In Shakur v. Thomas, 2016 U.S. Dist. LEXIS 119767 (ND NY, Sept. 6, 2016), a New York federal district court adopted a magistrate’s recommendations (2016 U.S. Dist. LEXIS 72707, June 2, 2016)(see prior posting), finding a plausible showing that an inmate’s position as a Muslim Shia inmate facilitator is protected 1st Amendment speech or conduct for purposes of a retaliation claim. The court also adopted uncontested recommendations that plaintiff be allowed to move ahead with various claims of denial of Ramadan and festival meals and participation in congregational prayer.

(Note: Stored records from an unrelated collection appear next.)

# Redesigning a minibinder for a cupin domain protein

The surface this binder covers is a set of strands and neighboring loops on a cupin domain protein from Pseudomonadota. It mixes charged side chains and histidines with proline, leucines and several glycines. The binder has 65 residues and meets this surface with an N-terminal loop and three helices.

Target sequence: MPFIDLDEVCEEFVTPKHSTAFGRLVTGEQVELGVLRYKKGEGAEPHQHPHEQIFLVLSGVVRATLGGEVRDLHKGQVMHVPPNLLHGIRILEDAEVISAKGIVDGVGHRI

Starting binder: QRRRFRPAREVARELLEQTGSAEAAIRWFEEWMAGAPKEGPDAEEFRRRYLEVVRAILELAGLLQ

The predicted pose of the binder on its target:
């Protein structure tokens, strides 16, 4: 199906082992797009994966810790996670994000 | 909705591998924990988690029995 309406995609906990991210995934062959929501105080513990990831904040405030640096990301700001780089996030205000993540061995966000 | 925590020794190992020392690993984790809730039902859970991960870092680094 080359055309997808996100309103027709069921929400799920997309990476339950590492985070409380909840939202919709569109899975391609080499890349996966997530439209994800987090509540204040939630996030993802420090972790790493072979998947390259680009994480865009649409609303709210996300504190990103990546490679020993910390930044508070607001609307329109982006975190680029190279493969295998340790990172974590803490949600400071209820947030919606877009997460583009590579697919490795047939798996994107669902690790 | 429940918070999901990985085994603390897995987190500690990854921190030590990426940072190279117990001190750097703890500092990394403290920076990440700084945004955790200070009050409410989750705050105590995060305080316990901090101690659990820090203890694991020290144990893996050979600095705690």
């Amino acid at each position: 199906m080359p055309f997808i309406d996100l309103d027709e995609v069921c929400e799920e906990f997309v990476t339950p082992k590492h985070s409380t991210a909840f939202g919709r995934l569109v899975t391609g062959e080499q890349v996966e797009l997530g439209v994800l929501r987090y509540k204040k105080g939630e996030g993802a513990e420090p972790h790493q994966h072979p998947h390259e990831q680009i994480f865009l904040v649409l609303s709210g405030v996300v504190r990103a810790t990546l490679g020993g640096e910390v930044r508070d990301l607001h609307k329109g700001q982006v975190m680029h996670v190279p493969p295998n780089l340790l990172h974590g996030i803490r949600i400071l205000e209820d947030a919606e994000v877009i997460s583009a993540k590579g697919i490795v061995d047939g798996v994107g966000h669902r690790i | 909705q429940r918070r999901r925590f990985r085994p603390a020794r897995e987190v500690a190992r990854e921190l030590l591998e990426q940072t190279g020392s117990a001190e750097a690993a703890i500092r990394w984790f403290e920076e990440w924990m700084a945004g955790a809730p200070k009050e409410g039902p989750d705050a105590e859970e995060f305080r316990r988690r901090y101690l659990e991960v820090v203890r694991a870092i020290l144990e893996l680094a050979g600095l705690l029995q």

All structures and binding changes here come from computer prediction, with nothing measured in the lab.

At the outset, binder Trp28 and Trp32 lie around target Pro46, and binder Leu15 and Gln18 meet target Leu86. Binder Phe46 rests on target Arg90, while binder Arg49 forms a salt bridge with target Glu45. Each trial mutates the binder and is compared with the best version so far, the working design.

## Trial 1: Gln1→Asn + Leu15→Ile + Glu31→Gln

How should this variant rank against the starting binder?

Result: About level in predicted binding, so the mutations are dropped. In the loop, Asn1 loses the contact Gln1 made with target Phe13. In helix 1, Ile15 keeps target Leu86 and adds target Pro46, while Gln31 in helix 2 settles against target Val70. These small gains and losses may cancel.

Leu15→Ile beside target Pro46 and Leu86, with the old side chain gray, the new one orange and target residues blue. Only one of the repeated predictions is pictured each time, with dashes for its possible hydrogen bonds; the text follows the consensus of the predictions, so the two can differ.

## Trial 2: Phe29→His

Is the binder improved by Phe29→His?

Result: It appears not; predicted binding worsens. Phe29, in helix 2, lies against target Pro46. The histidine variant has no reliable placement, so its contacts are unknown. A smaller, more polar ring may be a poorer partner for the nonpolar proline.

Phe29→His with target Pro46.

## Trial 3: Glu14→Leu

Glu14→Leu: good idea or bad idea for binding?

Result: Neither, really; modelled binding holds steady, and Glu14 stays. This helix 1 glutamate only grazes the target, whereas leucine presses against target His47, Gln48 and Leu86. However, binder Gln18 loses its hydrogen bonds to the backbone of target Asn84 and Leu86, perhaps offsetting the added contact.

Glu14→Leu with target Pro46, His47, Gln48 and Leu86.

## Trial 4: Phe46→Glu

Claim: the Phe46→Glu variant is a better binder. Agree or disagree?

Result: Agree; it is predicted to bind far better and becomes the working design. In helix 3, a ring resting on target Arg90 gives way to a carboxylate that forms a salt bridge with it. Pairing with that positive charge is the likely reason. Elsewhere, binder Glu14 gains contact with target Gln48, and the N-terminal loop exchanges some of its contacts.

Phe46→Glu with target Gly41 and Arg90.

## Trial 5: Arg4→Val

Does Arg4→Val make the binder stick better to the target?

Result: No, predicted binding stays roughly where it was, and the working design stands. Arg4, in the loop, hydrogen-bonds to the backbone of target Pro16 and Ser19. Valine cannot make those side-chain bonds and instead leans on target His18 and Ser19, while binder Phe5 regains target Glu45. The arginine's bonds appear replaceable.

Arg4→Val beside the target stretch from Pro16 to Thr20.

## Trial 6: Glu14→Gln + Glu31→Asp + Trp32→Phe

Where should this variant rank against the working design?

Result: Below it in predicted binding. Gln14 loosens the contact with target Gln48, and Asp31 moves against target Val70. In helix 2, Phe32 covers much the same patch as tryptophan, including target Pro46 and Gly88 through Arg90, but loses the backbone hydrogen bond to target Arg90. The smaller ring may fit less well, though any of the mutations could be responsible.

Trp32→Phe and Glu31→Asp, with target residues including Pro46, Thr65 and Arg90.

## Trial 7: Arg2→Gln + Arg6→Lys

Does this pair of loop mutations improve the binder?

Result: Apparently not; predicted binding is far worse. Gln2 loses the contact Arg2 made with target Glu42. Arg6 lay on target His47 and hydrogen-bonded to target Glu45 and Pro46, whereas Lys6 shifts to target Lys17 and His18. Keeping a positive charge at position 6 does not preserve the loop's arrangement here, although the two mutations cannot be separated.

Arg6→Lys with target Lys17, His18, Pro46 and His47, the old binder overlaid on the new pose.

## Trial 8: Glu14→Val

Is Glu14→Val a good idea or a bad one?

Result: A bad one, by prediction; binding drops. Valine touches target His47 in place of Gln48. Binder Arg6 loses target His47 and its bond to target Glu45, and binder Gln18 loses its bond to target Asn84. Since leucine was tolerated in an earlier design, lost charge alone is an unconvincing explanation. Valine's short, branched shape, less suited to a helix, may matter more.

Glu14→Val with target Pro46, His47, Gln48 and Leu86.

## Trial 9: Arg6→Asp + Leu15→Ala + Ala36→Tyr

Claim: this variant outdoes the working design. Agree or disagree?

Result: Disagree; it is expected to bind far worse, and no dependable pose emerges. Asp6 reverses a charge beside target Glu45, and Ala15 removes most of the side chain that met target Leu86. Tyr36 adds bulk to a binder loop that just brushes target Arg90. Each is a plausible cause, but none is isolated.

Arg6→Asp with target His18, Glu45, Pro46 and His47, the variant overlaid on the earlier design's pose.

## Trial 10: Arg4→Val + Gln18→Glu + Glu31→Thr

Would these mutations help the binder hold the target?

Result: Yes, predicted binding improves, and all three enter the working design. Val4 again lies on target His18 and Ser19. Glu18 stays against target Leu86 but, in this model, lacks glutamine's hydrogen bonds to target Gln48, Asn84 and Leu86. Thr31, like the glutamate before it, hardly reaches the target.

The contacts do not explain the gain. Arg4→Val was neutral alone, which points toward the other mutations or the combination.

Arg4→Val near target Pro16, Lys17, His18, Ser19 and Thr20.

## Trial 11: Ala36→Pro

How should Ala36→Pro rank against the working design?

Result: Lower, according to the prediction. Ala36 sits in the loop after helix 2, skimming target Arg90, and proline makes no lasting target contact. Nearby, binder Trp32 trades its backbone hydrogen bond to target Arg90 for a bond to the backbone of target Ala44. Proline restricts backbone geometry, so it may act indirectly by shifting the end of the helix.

In Espinosa v. Stogner, 2016 U.S. Dist. LEXIS 120646 (D NV, Sept. 6, 2016), a Nevada federal district court dismissed an inmate’s complaint that prison authorities violated the Free Exercise and Establishment clauses by refusing to recognize his “secular/religious Humanism” as an accepted faith group. However the court granted plaintiff leave to amend his complaint to allege “how his brand of humanism differs from tradition secular moral philosophy in a way sufficient to qualify as a religion under the Free Exercise Clause.”
In Wilson v. Avertest, 2016 U.S. Dist. LEXIS 121593 (MD PA, Sept. 7, 2016), a Pennsylvania federal magistrate judge recommended dismissal of free exercise and 4th Amendment complaints by plaintiff who under a house arrest and alcohol monitoring program was required to undergo a below-the-waist strip search. Plaintiff claimed that his Jewish faith requires that he “not to bare his nakedness for any unnecessary reason.”
In Wilkes v. Hunter, 2016 U.S. Dist. LEXIS 121707 (ND CA, Sept. 8, 2016), a California federal district court dismissed, with leave to amend, plaintiff’s claim that jail deputies refused to allow him to bring a Christian cross into jail.
In Brown v. Mohr, 2016 U.S. Dist. LEXIS 122292 (SD OH, Sept. 9, 2016), an Ohio federal magistrate judge recommended refusing to dismiss a Jewish inmate’s claim that he was denied a kosher diet for 10 weeks, but recommended dismissing his complaint that he was housed in a cell with a neo-Nazi inmate.